Input
* * * * * * * * *

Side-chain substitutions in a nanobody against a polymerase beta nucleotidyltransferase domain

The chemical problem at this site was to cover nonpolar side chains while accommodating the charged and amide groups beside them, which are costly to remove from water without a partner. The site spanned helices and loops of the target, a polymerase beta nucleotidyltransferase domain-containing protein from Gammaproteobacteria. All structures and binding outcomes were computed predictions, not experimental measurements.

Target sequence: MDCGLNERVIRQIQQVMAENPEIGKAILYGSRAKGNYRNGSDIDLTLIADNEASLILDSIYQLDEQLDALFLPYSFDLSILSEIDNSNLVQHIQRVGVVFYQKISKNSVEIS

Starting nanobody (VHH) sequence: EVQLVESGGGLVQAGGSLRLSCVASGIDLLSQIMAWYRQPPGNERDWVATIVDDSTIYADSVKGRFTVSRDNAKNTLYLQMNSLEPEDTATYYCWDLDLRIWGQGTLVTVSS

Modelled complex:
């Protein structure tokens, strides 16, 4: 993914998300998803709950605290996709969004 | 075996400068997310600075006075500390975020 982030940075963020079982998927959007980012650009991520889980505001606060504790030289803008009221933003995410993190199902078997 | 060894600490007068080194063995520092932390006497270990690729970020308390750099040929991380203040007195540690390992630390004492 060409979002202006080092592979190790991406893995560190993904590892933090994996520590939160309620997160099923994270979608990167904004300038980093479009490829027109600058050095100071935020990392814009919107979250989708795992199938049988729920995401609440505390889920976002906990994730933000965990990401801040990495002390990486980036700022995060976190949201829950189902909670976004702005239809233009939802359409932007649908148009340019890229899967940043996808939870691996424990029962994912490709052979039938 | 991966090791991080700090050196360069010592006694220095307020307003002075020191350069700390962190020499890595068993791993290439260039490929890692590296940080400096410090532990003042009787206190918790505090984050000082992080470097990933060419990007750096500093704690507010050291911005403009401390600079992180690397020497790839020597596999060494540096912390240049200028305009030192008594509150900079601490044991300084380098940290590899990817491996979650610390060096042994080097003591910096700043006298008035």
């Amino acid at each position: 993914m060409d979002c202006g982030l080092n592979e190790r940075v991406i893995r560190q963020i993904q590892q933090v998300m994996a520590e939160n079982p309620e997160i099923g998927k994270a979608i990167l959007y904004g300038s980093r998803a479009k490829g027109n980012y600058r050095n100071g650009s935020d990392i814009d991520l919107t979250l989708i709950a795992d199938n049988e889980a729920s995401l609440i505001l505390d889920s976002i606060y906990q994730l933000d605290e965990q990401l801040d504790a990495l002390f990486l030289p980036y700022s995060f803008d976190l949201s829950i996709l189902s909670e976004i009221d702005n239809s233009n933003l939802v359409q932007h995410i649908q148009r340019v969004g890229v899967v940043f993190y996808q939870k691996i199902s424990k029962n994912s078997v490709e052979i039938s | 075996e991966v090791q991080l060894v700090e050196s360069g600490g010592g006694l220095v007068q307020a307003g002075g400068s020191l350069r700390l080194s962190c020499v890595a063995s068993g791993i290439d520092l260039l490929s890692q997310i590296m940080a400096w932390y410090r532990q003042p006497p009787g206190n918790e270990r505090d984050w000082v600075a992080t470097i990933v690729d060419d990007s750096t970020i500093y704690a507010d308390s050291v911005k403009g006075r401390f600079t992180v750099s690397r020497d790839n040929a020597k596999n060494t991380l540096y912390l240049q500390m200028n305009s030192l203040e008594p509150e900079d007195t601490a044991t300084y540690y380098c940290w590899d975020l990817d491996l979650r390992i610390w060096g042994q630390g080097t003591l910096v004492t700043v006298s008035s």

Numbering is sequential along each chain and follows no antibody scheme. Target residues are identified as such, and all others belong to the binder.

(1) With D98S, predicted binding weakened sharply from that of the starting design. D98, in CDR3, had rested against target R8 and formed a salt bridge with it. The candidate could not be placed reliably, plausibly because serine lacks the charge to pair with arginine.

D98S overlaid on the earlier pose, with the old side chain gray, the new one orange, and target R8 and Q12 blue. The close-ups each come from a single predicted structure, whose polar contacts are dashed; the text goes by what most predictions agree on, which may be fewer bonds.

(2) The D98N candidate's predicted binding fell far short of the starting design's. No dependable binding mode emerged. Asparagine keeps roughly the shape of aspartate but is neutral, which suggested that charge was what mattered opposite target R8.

* * * * * * * * *

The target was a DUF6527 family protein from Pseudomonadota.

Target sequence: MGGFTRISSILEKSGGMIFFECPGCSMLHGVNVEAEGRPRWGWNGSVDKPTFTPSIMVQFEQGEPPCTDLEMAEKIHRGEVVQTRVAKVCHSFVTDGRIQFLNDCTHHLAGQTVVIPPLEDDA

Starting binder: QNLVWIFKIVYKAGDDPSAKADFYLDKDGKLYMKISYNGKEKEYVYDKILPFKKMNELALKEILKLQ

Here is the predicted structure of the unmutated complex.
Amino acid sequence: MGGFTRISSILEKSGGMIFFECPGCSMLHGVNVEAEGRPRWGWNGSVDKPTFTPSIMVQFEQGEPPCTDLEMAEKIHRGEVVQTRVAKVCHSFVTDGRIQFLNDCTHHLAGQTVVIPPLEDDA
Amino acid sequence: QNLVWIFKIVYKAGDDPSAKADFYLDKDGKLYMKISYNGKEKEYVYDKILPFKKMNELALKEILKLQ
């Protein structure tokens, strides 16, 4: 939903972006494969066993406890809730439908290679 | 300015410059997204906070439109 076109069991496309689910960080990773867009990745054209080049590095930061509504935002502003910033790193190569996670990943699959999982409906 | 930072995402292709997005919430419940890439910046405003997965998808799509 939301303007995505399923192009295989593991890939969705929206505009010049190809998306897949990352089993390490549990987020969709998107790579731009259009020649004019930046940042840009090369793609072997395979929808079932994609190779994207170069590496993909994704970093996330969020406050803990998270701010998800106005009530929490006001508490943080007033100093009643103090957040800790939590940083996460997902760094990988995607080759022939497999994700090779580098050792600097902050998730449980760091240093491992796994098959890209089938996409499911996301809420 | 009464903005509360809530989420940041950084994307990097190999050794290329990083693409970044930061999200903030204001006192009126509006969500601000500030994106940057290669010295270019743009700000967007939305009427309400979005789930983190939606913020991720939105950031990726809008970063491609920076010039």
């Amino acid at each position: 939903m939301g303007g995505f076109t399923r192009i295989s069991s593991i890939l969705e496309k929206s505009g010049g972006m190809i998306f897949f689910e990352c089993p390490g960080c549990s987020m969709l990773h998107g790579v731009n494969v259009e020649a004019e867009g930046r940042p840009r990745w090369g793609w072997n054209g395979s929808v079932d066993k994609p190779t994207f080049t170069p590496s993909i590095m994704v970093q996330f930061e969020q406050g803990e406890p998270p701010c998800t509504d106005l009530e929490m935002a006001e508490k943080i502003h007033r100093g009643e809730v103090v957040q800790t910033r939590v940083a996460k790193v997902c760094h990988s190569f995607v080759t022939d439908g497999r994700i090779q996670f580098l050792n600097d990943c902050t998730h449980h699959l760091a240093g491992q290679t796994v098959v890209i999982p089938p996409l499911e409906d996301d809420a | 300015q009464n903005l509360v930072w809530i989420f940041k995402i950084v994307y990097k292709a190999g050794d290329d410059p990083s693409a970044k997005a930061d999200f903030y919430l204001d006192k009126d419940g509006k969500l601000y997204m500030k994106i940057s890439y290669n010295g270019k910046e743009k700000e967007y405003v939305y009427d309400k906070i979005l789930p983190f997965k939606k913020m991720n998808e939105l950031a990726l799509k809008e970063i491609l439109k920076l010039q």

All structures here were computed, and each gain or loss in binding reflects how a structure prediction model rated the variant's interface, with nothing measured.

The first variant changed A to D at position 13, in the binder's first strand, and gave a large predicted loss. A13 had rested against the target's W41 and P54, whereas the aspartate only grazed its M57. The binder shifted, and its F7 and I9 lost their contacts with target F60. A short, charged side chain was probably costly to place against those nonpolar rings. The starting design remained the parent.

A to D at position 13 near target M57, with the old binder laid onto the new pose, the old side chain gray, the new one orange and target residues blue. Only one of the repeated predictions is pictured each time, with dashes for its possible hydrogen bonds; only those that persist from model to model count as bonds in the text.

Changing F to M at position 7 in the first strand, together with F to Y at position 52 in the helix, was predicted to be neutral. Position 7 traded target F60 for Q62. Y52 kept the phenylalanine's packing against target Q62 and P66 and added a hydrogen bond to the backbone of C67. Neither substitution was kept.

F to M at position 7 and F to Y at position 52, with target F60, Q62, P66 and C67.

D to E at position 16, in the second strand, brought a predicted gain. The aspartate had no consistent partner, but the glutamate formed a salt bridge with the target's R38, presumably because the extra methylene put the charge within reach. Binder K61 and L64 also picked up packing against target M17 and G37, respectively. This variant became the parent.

* * * * * * * * *

Activity
Filter the lines above, keeping and copying those that contain "only".

Answer for this exercise
The first variant changed A to D at position 13, in the binder's first strand, and gave a large predicted loss. A13 had rested against the target's W41 and P54, whereas the aspartate only grazed its M57. The binder shifted, and its F7 and I9 lost their contacts with target F60. A short, charged side chain was probably costly to place against those nonpolar rings. The starting design remained the parent.
A to D at position 13 near target M57, with the old binder laid onto the new pose, the old side chain gray, the new one orange and target residues blue. Only one of the repeated predictions is pictured each time, with dashes for its possible hydrogen bonds; only those that persist from model to model count as bonds in the text.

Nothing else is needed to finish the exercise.